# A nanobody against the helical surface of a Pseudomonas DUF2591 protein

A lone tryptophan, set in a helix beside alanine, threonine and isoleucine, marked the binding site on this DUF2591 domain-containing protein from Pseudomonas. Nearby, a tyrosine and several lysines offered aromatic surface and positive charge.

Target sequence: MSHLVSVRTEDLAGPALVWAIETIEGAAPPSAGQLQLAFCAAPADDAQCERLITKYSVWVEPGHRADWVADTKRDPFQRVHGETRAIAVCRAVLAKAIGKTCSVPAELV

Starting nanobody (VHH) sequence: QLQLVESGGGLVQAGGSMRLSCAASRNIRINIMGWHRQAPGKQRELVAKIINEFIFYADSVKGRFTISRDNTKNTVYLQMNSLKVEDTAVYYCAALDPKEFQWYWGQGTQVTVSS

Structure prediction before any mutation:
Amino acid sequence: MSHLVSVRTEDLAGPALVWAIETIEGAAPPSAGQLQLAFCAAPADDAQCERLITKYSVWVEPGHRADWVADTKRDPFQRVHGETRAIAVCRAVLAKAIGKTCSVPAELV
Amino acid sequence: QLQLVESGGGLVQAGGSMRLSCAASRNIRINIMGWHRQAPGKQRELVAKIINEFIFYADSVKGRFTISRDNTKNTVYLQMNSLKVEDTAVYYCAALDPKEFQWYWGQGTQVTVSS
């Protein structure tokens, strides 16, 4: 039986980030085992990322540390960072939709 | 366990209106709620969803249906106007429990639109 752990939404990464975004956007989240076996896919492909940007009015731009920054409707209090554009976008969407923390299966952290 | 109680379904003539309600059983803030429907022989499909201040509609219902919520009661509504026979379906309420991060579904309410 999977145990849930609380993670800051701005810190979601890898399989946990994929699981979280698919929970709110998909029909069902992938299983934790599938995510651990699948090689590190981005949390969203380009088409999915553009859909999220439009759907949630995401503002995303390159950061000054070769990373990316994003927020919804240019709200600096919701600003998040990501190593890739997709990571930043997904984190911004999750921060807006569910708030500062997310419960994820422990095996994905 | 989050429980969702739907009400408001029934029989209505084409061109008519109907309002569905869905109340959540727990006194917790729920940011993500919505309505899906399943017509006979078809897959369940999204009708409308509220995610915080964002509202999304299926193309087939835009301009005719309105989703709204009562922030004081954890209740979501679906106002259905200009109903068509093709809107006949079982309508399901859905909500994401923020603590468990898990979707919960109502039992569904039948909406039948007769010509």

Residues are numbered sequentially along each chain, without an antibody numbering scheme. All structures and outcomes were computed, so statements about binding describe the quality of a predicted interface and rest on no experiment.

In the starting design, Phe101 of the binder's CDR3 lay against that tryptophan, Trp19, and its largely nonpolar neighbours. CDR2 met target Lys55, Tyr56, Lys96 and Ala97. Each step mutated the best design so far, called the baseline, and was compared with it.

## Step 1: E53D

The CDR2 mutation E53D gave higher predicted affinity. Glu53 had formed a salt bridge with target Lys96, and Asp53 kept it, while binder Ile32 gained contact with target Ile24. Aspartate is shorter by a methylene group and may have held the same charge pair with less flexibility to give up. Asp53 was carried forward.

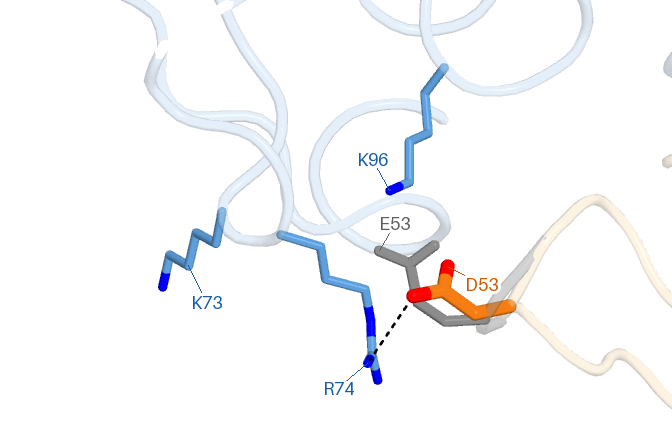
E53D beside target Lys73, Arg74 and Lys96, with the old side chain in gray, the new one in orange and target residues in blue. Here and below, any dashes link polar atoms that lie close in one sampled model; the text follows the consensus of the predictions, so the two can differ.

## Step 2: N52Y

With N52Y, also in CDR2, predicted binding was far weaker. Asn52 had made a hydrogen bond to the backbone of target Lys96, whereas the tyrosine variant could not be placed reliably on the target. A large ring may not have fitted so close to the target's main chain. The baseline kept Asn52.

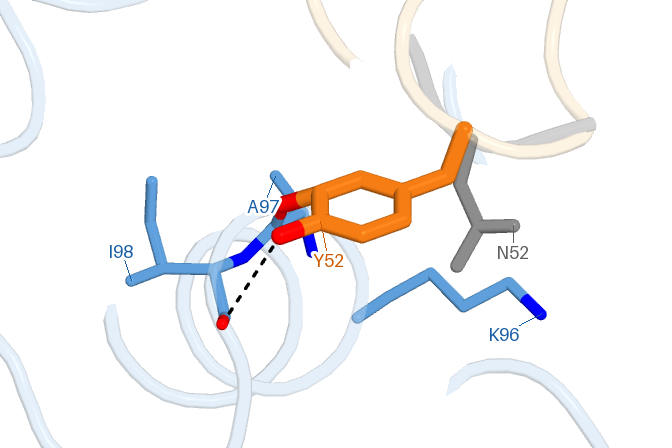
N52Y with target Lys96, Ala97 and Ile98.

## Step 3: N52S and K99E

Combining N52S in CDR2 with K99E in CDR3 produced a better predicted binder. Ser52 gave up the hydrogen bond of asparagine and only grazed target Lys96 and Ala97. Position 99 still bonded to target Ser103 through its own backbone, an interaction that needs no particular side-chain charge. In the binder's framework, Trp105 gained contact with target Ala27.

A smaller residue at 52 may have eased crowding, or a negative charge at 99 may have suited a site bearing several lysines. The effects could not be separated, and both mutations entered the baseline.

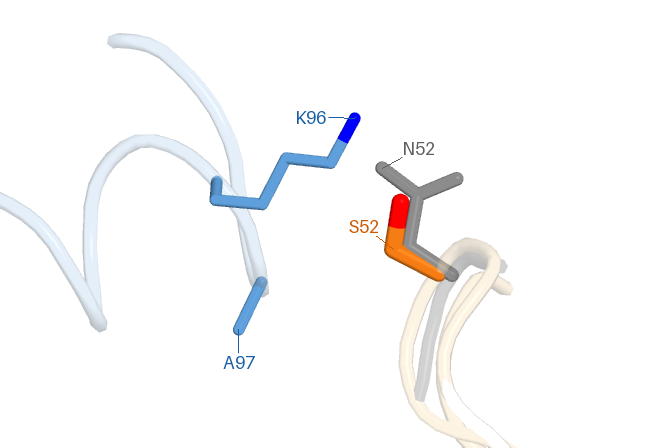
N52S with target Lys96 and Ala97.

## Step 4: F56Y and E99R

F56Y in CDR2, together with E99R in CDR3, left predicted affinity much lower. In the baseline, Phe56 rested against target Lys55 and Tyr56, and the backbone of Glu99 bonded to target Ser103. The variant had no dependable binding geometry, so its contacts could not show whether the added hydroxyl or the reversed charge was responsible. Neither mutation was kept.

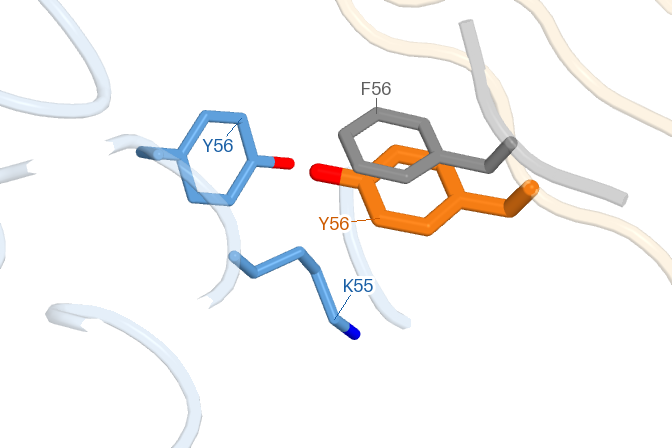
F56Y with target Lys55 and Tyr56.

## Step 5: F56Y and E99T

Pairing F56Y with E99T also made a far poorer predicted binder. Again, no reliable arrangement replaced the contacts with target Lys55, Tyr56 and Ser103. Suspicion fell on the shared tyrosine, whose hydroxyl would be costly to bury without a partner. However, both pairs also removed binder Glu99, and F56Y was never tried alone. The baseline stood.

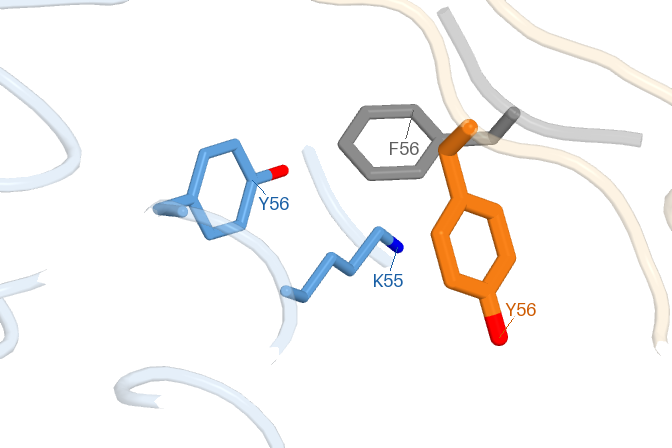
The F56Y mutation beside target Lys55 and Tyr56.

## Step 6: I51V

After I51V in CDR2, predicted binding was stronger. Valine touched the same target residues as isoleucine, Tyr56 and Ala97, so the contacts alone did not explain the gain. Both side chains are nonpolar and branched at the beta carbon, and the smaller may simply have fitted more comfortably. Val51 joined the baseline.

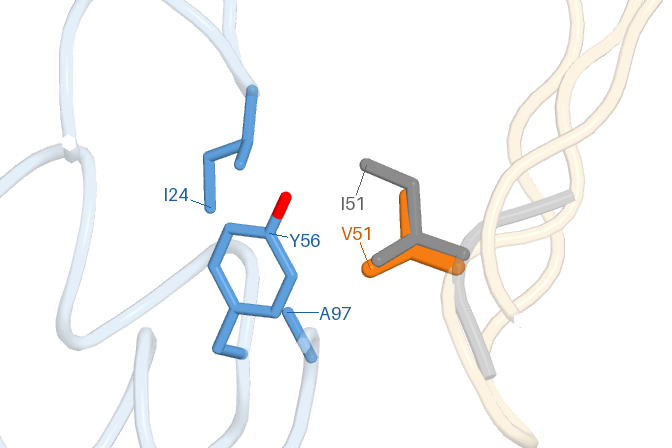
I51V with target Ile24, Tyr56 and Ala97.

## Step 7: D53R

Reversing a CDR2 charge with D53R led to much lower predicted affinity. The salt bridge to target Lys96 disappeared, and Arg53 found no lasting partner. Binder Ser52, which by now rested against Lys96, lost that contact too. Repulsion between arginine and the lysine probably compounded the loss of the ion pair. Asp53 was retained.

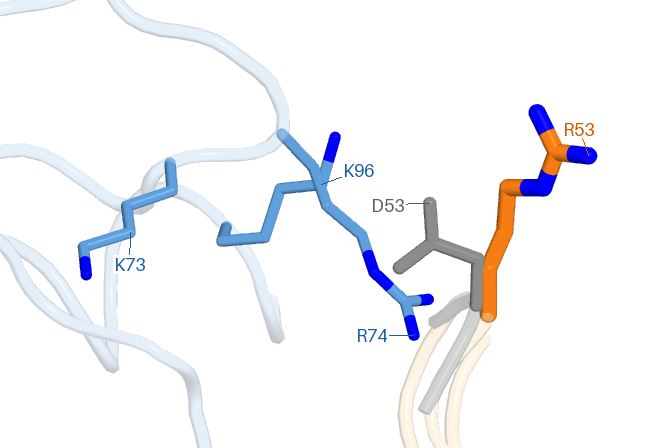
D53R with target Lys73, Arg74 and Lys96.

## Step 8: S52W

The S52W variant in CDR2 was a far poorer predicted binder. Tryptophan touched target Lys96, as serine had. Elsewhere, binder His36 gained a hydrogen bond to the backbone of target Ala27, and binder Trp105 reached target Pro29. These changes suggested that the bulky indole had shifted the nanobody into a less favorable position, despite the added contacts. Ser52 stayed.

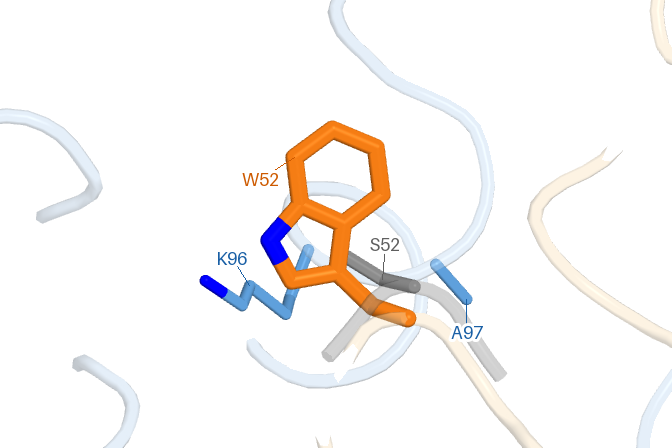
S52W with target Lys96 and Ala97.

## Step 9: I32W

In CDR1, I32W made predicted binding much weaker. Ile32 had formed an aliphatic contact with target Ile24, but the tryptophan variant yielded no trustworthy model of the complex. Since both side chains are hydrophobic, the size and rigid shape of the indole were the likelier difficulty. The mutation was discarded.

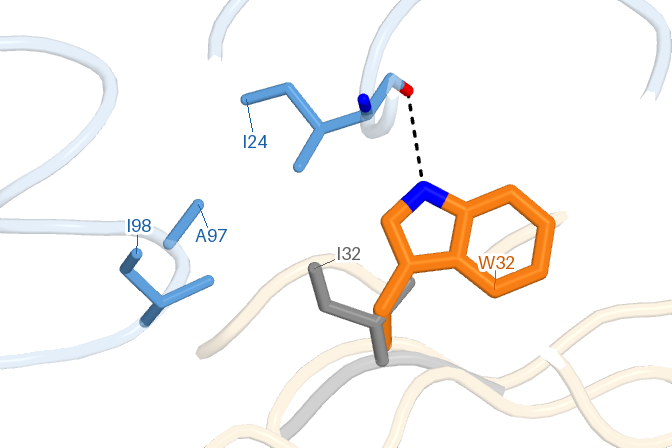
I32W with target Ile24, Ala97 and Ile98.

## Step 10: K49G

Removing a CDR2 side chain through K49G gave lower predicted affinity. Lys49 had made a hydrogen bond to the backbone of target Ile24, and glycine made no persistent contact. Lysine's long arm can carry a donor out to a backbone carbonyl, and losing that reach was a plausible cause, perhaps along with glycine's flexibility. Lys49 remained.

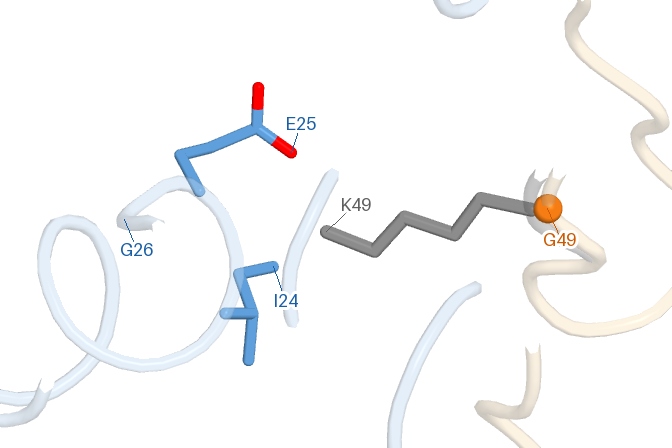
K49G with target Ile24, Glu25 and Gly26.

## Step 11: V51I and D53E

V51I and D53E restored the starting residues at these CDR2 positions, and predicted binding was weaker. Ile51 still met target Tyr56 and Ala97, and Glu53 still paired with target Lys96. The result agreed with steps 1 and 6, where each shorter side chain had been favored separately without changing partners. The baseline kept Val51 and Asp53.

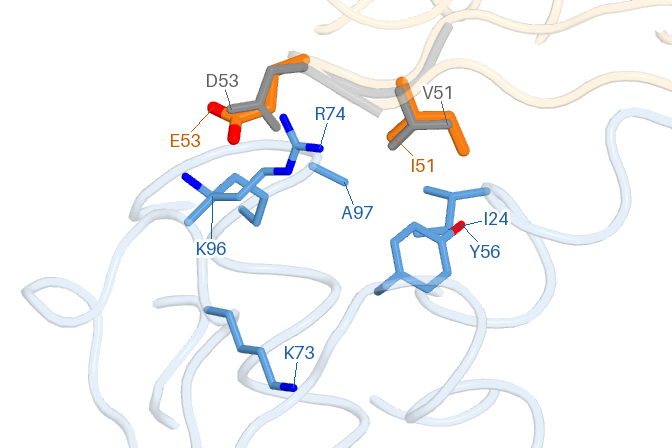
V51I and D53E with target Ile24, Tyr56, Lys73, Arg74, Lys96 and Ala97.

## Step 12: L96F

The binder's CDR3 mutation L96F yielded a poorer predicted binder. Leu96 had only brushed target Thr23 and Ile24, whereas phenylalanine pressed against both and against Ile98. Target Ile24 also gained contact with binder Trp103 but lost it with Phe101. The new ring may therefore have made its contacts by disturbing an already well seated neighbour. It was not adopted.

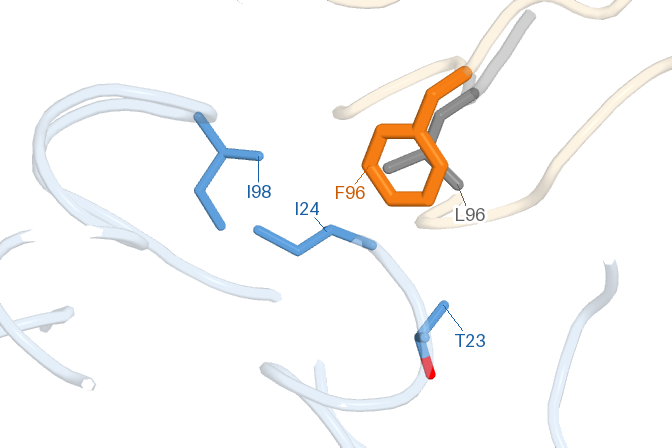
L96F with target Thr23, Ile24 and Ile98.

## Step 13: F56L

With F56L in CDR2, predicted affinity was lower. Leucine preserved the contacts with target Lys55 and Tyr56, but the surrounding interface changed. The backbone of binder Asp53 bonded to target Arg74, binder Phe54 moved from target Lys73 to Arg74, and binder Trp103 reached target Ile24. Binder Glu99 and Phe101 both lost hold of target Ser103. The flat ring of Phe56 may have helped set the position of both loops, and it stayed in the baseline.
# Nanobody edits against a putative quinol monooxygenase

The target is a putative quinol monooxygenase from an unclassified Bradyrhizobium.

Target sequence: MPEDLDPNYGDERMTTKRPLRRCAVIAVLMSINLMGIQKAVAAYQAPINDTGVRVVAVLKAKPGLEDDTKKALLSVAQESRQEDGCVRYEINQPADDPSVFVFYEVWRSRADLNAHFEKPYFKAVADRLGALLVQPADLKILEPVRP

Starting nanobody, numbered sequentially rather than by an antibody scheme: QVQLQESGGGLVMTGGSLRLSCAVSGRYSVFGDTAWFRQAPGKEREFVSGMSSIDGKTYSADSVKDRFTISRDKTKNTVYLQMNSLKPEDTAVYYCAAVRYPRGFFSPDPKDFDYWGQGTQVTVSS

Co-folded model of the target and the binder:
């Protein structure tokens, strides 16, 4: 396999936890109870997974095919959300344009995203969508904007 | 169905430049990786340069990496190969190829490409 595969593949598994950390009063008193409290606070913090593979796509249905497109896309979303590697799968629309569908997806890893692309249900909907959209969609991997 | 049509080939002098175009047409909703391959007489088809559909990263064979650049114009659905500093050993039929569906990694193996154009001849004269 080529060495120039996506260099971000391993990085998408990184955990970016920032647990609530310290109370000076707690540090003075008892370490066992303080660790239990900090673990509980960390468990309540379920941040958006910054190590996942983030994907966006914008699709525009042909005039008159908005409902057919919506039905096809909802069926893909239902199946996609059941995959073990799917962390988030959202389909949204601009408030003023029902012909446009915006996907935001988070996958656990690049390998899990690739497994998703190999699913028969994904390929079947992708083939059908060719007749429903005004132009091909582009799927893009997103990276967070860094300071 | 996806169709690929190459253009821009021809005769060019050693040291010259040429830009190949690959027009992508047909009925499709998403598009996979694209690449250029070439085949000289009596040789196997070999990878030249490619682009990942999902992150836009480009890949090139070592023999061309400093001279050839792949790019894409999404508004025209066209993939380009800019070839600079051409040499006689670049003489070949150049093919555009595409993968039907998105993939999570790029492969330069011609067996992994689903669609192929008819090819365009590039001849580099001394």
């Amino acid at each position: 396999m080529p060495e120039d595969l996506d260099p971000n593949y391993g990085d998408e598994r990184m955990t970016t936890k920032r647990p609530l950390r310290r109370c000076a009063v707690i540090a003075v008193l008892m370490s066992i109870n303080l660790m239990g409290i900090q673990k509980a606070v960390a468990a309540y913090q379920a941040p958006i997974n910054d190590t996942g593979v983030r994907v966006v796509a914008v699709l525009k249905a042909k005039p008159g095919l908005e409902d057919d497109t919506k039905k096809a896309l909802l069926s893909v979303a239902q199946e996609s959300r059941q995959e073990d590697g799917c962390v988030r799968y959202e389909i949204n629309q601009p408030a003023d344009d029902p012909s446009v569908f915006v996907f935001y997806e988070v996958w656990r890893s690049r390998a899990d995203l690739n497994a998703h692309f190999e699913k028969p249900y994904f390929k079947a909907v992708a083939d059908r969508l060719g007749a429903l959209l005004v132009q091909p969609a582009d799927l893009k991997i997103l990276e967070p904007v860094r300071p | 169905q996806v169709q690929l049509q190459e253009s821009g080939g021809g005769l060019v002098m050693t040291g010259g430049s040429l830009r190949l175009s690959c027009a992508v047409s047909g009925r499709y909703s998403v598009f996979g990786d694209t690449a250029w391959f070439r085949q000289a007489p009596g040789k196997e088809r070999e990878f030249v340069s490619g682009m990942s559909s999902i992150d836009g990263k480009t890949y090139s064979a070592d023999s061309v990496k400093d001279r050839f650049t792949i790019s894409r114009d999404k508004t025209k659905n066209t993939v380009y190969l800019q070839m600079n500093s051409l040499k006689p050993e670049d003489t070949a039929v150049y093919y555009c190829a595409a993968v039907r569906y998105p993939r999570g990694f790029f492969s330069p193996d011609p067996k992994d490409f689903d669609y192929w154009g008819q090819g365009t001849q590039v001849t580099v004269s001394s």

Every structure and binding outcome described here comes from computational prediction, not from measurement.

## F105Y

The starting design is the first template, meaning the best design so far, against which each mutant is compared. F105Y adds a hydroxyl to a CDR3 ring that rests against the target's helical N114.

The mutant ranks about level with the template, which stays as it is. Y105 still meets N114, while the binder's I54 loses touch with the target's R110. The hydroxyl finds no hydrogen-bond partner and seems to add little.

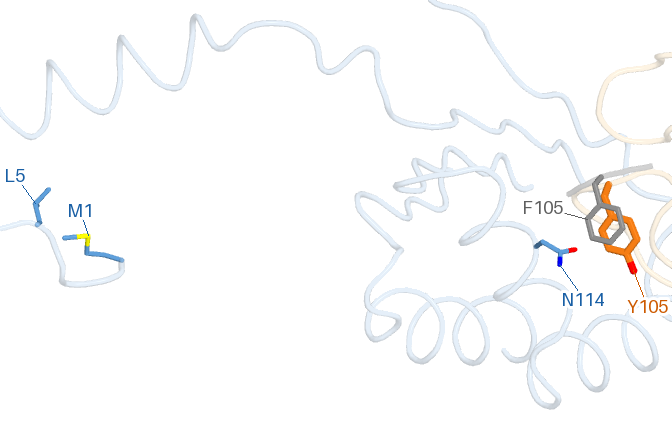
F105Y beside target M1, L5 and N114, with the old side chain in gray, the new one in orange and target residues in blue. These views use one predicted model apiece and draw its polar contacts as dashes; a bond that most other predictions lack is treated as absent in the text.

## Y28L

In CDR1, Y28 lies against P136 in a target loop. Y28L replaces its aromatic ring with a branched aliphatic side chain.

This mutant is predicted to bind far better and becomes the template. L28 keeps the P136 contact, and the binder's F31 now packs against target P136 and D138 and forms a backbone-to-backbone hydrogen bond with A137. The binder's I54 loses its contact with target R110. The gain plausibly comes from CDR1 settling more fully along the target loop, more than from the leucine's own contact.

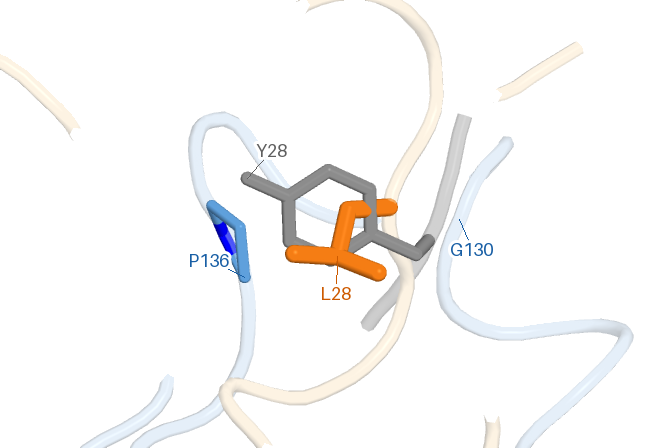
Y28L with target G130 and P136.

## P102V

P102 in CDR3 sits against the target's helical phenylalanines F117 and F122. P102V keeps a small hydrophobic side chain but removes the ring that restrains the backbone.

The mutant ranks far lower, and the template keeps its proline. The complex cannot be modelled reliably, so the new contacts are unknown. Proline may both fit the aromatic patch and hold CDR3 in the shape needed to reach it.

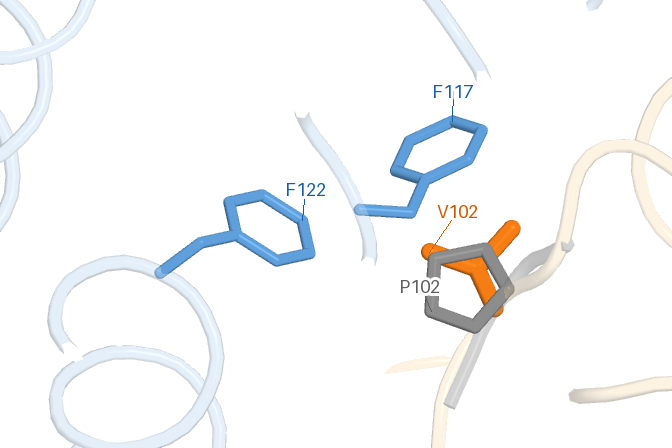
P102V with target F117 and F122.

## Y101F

• **TASK TO CARRY OUT**
Since only lines holding the word "shorter" matter, count them in the data above and report the number alone.

• **SOLVED PROBLEM**
2